__PROBLEM DETAILS__: Using the data below, copy every line that contains the word "goes".

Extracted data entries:
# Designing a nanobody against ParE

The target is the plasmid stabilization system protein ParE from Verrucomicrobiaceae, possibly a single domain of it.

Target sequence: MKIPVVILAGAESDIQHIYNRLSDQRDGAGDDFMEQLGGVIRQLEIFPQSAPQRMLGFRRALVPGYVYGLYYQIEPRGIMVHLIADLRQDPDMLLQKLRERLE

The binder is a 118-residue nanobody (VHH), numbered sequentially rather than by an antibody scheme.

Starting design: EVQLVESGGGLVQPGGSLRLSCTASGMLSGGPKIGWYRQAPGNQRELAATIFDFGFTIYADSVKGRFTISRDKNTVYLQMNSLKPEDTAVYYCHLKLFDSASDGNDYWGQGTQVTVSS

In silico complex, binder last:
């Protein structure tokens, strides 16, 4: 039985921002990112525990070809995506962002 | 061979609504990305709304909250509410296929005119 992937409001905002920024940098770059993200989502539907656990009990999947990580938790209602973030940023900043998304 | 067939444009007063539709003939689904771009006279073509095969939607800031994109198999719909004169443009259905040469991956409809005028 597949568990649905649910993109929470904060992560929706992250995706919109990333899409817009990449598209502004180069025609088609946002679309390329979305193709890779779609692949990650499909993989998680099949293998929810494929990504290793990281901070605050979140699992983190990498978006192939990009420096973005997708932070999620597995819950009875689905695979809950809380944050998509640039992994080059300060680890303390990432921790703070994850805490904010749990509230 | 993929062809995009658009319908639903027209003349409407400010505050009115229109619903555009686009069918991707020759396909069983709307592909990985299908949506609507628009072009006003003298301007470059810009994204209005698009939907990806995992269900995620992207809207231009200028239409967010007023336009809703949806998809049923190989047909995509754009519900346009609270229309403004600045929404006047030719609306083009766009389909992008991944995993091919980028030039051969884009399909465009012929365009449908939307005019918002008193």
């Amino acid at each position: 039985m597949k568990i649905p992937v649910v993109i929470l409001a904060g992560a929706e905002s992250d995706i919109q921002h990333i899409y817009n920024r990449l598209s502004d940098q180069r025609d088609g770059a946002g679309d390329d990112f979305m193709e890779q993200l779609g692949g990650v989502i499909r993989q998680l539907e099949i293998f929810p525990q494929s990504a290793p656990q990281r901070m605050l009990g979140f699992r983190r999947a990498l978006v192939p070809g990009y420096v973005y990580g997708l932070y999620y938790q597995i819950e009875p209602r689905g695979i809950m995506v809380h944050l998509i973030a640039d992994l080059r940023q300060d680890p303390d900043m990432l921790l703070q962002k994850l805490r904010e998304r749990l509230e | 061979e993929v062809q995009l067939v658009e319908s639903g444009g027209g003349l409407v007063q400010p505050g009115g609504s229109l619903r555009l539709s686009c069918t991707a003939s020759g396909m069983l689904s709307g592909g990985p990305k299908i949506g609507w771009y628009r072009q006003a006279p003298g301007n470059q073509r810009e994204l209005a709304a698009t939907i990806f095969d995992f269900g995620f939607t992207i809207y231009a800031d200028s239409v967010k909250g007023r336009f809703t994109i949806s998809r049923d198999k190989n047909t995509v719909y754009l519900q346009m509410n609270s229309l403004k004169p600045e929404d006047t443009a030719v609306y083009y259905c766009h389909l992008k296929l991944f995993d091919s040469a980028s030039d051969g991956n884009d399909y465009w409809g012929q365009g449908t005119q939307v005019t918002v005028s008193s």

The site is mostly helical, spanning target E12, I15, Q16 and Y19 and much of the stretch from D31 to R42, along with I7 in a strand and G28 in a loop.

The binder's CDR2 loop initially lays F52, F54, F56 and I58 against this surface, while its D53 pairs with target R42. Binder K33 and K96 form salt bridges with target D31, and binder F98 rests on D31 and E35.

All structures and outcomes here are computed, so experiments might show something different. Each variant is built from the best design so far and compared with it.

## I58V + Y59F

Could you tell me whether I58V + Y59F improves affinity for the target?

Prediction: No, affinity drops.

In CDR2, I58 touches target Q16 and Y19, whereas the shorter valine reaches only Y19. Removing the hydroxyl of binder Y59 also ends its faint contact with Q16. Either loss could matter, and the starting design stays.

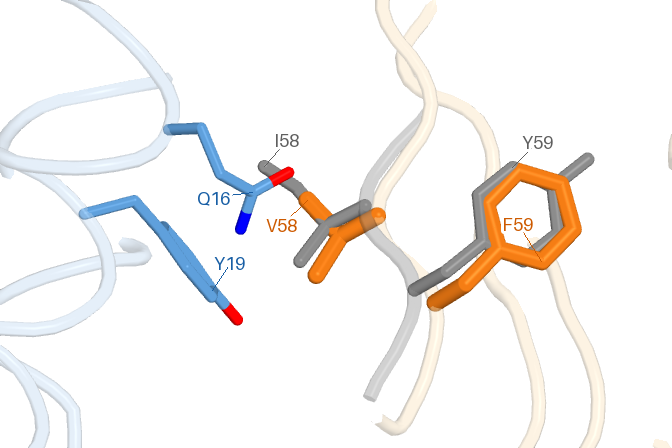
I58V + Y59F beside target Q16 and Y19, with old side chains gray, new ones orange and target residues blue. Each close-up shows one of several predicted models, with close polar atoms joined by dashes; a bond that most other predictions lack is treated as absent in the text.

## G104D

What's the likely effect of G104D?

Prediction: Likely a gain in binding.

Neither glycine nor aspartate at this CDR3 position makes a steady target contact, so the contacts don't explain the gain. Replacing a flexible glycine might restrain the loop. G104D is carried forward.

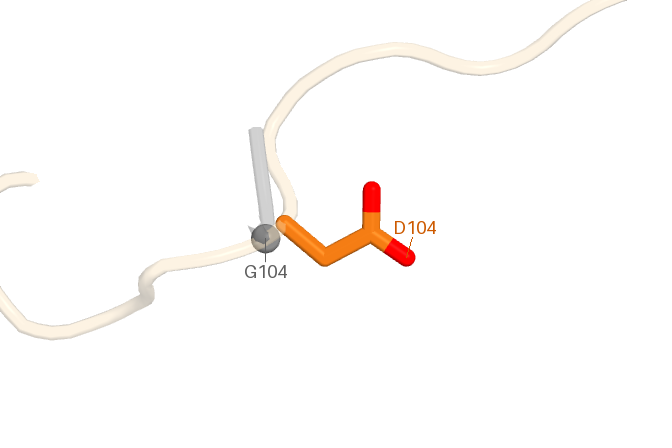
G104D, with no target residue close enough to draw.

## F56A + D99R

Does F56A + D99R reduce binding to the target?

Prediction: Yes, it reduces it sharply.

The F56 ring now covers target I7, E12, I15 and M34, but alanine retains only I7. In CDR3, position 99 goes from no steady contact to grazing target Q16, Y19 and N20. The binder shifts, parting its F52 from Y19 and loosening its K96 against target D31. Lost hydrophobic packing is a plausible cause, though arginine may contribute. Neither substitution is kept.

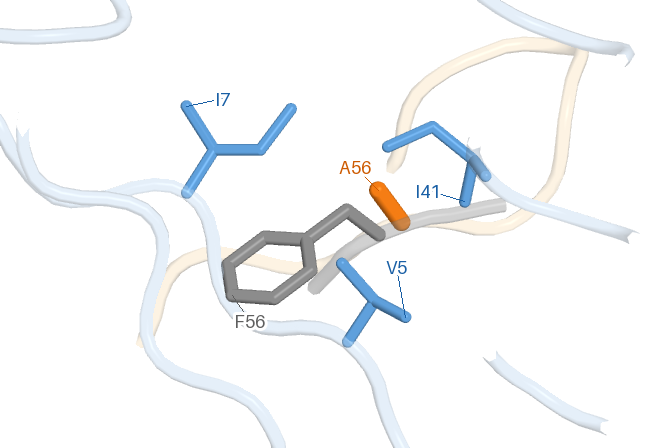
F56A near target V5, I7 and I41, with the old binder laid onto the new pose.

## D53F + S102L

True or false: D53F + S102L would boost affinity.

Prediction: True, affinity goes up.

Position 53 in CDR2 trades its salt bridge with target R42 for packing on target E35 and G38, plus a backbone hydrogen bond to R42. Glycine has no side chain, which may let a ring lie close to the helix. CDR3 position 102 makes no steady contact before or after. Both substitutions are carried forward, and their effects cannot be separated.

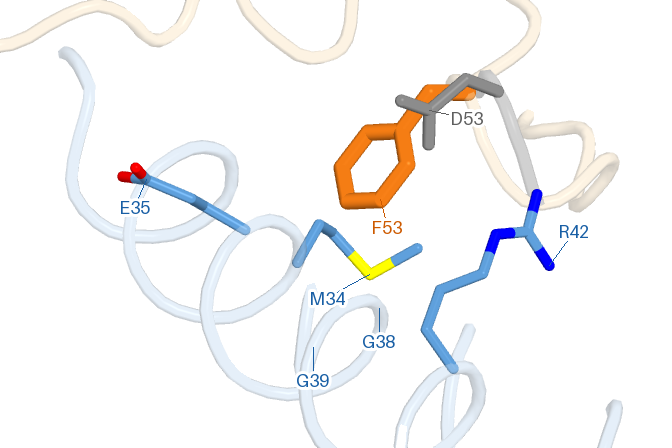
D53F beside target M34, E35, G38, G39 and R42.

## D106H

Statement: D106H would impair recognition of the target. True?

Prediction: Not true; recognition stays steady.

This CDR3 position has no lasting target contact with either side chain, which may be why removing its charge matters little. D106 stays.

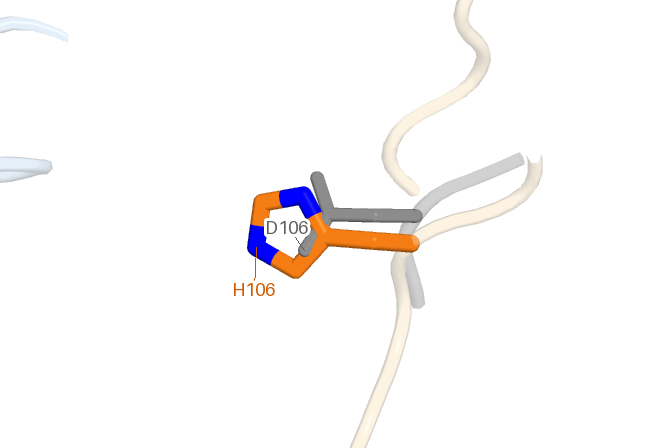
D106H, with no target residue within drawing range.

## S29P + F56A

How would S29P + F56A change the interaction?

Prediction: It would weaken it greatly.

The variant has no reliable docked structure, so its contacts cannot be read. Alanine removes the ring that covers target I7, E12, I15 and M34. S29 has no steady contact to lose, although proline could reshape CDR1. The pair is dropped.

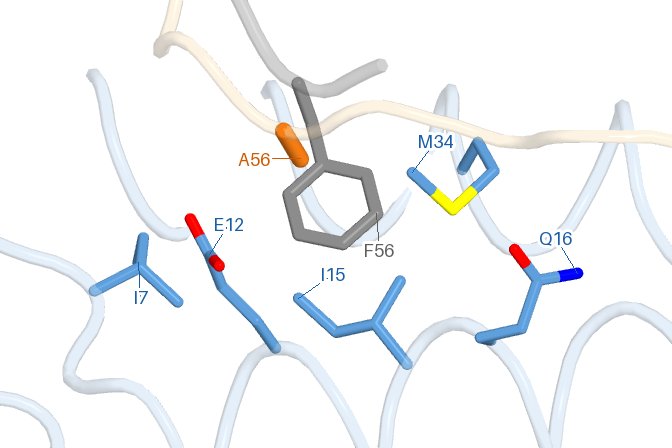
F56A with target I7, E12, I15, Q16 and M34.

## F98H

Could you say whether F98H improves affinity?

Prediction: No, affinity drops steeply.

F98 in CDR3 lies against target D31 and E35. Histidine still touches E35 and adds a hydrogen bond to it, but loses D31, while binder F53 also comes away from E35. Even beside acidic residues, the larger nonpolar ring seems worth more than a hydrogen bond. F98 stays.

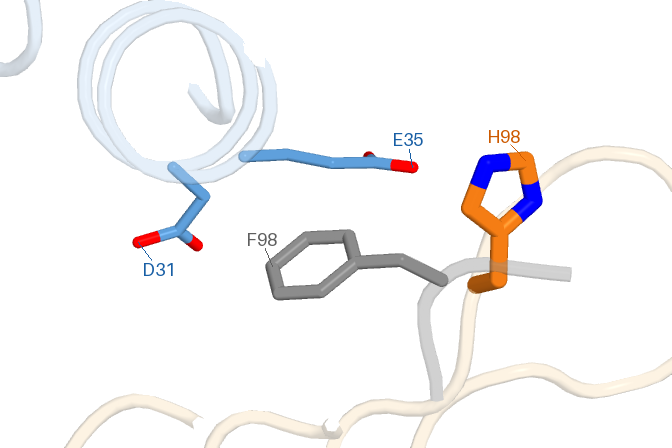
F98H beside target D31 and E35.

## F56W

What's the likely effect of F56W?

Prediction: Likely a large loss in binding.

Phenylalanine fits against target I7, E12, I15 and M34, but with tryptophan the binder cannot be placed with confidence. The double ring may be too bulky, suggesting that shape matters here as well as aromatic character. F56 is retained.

__WORKED SOLUTION__:
The F56 ring now covers target I7, E12, I15 and M34, but alanine retains only I7. In CDR3, position 99 goes from no steady contact to grazing target Q16, Y19 and N20. The binder shifts, parting its F52 from Y19 and loosening its K96 against target D31. Lost hydrophobic packing is a plausible cause, though arginine may contribute. Neither substitution is kept.
Prediction: True, affinity goes up.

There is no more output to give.